Efficient Photorefractive Beam Combining with High-Power Injection-Locked Semiconductor Laser Arrays

Abstract

Much research effort is currently devoted to the improvement of the output power and beam quality of semiconductor diode lasers. One of the most successfull approach is the concept of phase-locked laser arrays [1]. When the individual emitters of such arrays are separated by a distance of the order of a few wavelengths, phase locking between them occurs and coherent, diffraction-limited operation of the array can in principle be achieved [2]. However, when very high power operation is needed, thermal considerations imposes a large separation between the individual emitters or a division of the total array into several uncoupled sub-arrays.

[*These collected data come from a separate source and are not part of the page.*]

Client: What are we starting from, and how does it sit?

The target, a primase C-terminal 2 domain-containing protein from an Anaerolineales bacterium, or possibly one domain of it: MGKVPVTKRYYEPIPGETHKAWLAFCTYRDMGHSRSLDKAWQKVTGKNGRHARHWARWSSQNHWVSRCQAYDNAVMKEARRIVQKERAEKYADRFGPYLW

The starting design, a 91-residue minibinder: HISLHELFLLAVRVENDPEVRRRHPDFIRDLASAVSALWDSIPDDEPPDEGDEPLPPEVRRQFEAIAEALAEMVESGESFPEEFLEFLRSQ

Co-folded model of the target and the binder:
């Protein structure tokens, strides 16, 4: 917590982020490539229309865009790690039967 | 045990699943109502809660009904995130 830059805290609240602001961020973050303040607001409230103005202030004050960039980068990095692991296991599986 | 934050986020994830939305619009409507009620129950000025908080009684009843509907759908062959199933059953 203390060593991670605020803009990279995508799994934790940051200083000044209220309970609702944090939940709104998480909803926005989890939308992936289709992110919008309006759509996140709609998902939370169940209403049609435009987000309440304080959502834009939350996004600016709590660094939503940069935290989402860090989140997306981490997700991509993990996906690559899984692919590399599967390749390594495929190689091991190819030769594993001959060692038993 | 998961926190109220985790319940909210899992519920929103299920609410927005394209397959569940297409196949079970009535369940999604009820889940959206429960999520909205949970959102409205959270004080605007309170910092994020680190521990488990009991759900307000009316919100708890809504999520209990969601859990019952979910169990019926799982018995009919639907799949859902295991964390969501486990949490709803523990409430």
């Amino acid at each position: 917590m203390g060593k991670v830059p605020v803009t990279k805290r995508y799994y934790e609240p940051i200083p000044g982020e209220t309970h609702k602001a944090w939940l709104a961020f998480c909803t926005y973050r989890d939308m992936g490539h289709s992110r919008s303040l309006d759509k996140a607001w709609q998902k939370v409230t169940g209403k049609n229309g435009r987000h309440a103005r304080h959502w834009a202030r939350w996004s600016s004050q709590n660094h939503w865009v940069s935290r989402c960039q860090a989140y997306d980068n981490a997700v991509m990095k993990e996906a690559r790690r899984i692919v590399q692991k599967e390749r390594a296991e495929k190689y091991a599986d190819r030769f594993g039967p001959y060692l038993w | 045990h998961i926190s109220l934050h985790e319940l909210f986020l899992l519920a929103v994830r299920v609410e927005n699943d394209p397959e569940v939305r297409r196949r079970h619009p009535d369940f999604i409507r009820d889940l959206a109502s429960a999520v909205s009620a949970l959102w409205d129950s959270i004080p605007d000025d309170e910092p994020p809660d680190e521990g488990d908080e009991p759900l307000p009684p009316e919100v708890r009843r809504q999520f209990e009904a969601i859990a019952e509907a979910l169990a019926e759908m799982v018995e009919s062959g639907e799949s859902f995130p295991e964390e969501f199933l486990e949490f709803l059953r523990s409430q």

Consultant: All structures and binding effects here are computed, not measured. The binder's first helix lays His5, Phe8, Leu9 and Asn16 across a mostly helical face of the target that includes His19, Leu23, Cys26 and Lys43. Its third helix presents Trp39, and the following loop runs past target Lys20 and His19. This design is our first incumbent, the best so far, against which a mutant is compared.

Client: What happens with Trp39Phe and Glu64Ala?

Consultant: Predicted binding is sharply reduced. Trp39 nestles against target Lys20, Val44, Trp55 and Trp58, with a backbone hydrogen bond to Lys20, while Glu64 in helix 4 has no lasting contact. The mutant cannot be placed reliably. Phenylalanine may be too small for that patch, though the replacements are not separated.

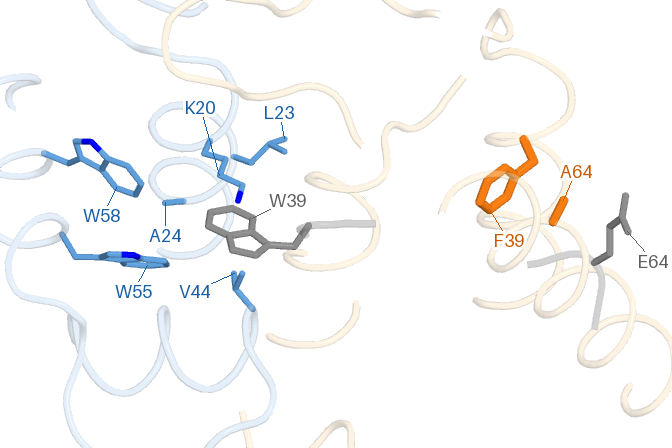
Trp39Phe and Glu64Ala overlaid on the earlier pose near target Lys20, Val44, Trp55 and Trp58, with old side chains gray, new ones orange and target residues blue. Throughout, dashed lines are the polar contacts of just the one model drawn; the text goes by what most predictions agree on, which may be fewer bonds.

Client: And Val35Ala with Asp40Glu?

This is in particular the case of laser bars [3] and of many two-dimensional arrays [4]. To achieve coherent and diffraction-limited operation in one single emission lobe from such devices, an external control of the phase of otherwise independent elements and a beam combining technique are needed. Injection locking and wave mixing in photorefractive BaTiO3 are good candidates for such functions [5-7]. Energy transfer from an injection-locked array by two-wave mixing in BaTiO3 has been reported in Ref. [8], with a maximum of 1% efficiency. The purpose of this paper is to describe and demonstrate highly efficient energy transfer with an injection-locked array using two-wave mixing in BaTiO3.